Perhaps most surprised of all was Menzies himself, who didn’t bother to stay up all night and attend “The Crown’s” satellite, remote reception for from London for British actors.

Kate Winslet for “Mare of Easttown”

For most of the Emmys season, the frontrunner in the extremely competitive actresss in a limited series category leaned toward Anya Taylor-Joy in “The Queen’s Gambit.” After all, rising star Taylor-Joy as an orphan chess prodigy — who’s also a pill addict and an alcoholic — was an acting feat. And “The Queen’s Gambit” was Netflix’s surprise hit limited series that no one had seen coming in fall 2020.

But cut to this spring, and along came Winslet as Mare in HBO’s spring limited series obsession “Mare of Easttown” — with her Delco accent and her broken life. Winslet played Mare as a dogged detective investigating a murder in her town outside of Philly, where she knows every single person — and has to navigate those closest to her being suspects. This was Winslet’s second Emmy win for an HBO project: She also won in this same category for 2011’s “Mildred Pierce.”

And speaking of “Mare” upsets, Julianne Nicholson for “Mare of Easttown”

Going into the Emmys Sunday, Hahn was the overwhelming favorite for her dual role as the Big Bad in “WandaVision” —  she’d even sung, for God’s sake!

But the Academy’s surprises began early, and in the third award of the night, Nicholson won for supporting actress in a limited series or movie, for her portrayal of Lori in HBO’s “Mare of Easttown.” As Lori, Nicholson plays the best friend of Mare (Winslet), who is her rock and sounding board as Mare’s life falls apart.
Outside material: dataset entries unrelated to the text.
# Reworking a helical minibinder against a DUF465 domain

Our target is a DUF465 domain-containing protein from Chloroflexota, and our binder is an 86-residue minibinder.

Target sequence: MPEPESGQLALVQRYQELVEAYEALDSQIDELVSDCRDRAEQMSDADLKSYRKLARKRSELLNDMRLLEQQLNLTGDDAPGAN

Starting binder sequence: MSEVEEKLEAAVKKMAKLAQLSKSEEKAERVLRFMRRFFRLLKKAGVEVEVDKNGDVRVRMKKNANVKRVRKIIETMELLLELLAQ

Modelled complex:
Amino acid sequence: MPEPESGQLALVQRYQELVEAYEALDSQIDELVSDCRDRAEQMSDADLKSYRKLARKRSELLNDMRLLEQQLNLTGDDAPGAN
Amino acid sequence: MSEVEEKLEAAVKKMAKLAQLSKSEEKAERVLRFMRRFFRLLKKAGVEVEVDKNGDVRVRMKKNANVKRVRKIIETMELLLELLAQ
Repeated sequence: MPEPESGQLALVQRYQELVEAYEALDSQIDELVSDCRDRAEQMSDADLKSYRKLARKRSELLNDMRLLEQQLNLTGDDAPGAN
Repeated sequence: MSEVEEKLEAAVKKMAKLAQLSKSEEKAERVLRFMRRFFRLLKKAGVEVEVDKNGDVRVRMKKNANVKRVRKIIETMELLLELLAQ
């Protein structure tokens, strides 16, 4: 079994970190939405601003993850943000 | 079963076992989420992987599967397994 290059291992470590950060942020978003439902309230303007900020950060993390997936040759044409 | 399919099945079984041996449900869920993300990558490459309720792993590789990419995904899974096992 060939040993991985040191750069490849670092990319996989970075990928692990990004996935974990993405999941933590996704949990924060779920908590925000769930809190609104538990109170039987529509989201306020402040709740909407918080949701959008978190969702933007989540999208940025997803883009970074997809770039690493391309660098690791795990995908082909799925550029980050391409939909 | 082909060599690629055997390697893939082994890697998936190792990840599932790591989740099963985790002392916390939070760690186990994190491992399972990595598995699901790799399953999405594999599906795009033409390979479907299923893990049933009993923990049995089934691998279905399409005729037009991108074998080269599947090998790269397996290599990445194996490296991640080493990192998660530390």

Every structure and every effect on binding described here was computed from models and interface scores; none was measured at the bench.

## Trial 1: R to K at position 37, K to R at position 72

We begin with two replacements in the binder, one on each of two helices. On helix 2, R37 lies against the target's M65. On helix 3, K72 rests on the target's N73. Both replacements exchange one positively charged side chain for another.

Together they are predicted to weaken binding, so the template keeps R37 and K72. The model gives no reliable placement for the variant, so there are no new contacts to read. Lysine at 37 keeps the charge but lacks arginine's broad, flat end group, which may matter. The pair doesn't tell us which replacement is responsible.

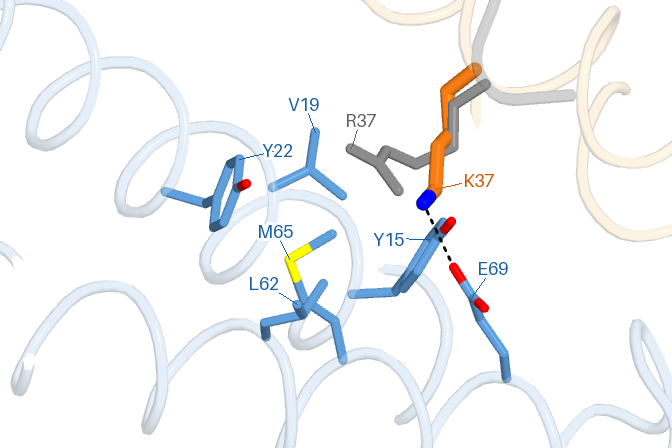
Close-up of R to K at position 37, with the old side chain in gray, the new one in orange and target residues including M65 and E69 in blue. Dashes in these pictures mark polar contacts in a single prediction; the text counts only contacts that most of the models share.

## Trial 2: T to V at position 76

But after it turns out that Lori’s young son Ryan is the killer Mare has been pursuing — well, you’re just going to have to re-watch the finale to see the astonishing things Nicholson does, both with Cameron Mann’s Ryan, and with Winslet.

As it turns out, it was Julianne all along.

Ewan McGregor wins for “Halston”

McGregor, who’d been previously nominated in the limited series drama category for “Fargo,” took home his first Emmy for “Halston.” He delivered a transformative performance as the 1970s fashion designer, who battled addiction at the peak of his career.

But McGregor was considered an underdog, since Ryan Murphy’s “Halston” on Netflix was met with mixed reviews when it premiered in May: Bettany was the frontrunner for “WandaVision.”

Olivia Colman was not the favorite — but she won anyway

Betting odds in lead actress in a drama predicted that either Mj Rodriguez (“Pose”) or Colman’s “Crown” co-star Emma Corrin (who played Princess Diana) was going to take this trophy. And either one of those winners would have been historic, as Rodriguez would have been the first transgender winner in a major acting category, and Corrin would have been the first openly gender non-binary winner.

But Colman, who played Queen Elizabeth on Seasons 3 and 4 of “The Crown,” was undeniable. Though even she was surprised, saying in her acceptance speech, “I would have put money on that not happening.”

.. and Josh O’Connor did, too 

O’Connor picked up the Golden Globe in January for playing a young Prince Charles, so his win — amid a night of “Crown” dominance — wasn’t a total surprise. But Billy Porter was expected to repeat — after winning last year for “Pose” — for his final season as the grand New York emcee Pray Tell.